Слишком хорошая мать или Медея по-русски
 
о спектакле "Медея" Камы Гинкаса (Московский Театр Юного Зрителя)


 
  
 


Быть женщиной - значит скорбеть
- Юлия Кристева


Несмотря на то, что постановка основывается сразу на трёх классических текстах - Сенеки, Ануя и Бродского - основной драматург спектакля, эстетика которого доминирует в работе Камы Гинкаса, в этом перечне так и не назван. Главным ориентиром для "Медеи" является, конечно, Чехов, ибо все решаемые героями конфликты, все задаваемые ими вопросы и найденные ответы на них принадлежат к чеховском парадигме: драма ищущего человека, порыв которого захлёбывается в окружающем его мещанстве и равнодушии, и даже если художнице удаётся совершить поступок, оторвавшись от детей и быта, взлететь в небеса золотым драконом (или уехать-таки в Москву, в Москву), то это всё равно ничего не изменит. Поступок Медеи, её страсть, её отчаяние, её идеи и, конечно, трагедия так ничего и не докажут и ничему не научат простых обывателей, которые и не заметят ещё одной звезды на небосклоне и продолжат свою размеренную и тихую жизнь в очередях за сосисками и домашних радостях от удачно засоленных огурцов; финальный монолог кормилицы почти цитатно похож на слова Фирса из "Вишневого сада". Извечная импотенция русской интеллигенции, которая не то что изменить мир не может, но вообще ретируется перед любой встречей с бытовухой и кухонной рутиной. Финал спектакля перекликается со знаменитым "слышится отдаленный звук, точно с неба, звук лопнувшей струны, замирающий, печальный. Наступает тишина, и только слышно, как далеко в саду топором стучат по дереву". Победа жизни над идеями, материи над прожектами, реальности над возвышенными идеалами - таков чеховский ответ "Медее".

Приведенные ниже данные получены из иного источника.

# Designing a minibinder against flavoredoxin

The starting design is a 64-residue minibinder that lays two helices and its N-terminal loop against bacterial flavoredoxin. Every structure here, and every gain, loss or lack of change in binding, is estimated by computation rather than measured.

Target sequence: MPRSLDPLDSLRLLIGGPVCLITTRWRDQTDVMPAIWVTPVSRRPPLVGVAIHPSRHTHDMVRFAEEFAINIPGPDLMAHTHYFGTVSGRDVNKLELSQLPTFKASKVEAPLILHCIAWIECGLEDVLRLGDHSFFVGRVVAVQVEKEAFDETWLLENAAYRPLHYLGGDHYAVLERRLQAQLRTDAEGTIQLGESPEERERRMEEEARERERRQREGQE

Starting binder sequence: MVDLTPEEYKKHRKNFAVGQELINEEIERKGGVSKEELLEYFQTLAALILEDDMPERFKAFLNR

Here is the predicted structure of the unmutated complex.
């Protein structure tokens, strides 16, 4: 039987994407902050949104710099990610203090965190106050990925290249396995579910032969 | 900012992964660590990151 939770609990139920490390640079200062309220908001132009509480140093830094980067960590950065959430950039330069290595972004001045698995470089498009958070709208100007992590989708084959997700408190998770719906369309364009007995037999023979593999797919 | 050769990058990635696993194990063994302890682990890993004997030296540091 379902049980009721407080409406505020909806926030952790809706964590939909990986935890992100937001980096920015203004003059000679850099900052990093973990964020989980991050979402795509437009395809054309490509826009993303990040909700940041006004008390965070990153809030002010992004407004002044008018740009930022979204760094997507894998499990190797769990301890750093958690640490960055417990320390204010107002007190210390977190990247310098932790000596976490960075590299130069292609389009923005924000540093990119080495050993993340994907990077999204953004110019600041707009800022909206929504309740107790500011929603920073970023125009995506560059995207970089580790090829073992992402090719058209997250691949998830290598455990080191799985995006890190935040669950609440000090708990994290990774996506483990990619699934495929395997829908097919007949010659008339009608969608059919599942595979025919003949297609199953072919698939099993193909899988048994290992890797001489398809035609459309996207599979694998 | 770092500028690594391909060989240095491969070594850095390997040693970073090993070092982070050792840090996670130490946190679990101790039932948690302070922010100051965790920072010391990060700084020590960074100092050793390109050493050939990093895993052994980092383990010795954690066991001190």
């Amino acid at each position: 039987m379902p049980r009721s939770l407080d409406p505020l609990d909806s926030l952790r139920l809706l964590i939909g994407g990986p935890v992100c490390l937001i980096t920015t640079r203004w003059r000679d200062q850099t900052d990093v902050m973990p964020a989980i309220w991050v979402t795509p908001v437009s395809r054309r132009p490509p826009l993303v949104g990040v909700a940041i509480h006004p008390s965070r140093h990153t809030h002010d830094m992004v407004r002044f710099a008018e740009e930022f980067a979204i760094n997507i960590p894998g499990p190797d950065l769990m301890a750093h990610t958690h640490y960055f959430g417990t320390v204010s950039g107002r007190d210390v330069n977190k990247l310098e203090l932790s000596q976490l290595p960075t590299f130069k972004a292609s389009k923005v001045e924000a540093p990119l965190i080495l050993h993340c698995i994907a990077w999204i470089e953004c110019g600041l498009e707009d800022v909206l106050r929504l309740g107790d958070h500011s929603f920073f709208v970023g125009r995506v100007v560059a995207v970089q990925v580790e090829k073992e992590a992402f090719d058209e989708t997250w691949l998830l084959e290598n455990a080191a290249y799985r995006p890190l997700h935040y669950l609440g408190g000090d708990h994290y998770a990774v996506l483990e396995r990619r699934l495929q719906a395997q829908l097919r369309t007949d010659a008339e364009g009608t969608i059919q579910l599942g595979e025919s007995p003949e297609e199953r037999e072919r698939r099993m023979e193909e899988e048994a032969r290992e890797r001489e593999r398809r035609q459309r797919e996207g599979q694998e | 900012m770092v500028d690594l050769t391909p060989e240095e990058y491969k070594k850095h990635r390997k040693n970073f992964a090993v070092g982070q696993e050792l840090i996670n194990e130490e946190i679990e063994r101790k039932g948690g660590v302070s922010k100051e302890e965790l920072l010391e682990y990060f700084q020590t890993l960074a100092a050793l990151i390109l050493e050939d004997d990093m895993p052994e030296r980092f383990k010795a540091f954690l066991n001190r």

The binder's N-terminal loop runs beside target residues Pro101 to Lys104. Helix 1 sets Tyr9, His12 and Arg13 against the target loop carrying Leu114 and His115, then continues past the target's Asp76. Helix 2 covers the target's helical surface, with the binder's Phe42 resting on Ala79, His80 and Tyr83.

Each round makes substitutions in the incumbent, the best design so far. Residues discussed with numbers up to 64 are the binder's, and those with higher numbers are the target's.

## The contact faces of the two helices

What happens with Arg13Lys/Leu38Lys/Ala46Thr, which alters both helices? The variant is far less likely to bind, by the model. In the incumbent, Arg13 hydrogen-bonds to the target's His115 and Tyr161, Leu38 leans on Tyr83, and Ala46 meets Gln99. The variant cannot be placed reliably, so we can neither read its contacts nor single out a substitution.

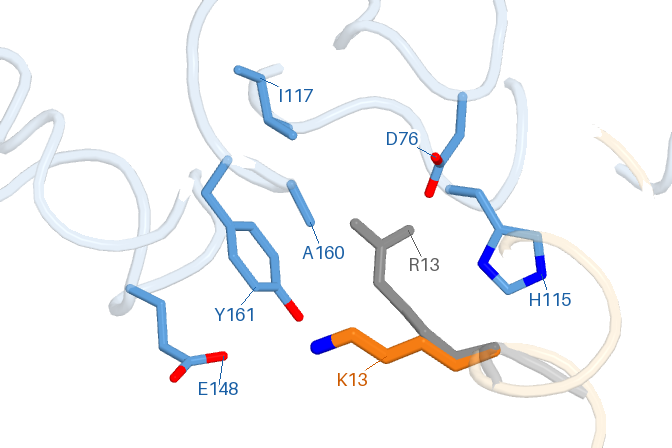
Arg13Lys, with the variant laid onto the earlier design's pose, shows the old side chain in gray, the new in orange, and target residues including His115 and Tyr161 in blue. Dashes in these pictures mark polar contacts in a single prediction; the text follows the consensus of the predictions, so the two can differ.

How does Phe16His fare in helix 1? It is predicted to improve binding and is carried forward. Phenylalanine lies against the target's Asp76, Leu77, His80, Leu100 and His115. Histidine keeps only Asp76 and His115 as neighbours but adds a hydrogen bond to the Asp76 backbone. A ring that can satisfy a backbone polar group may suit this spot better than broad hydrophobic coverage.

В эту форму удачно заливается сплав сразу трёх разных литературных текстов, каждый из которых приобретает неожиданное звучание в русском контексте. Конфликт римской трагедии состоял в несовпадении закона и произвола, чинимого женщиной, одержимой патологичной и преступной привязанности к мужчине - не случайно Медея Сенеки бросает проклятия именно Эротам - в бессилии логики и социального порядка перед лицом человеческой страсти, которая и является источником зла. У Ануя конфликт драмы кроется уже не в социальной плоскости, а приобретает сексуальное измерение: материнская страсть Медеи оказывается несоразмерна психическому миру Ясона, её наслаждение превосходит всякую меру мужского понимания, поэтому назвать её безумной - это самое малое, что он может сделать, и то лишь для того, чтобы дать хоть какое-то имя тому слепому и разрушительному сексуальному влечению, которым захвачена Медея. Безумие тоже выполняет здесь защитную функцию, поскольку вводить хоть какую-то соразмерность и порядок в психический мир.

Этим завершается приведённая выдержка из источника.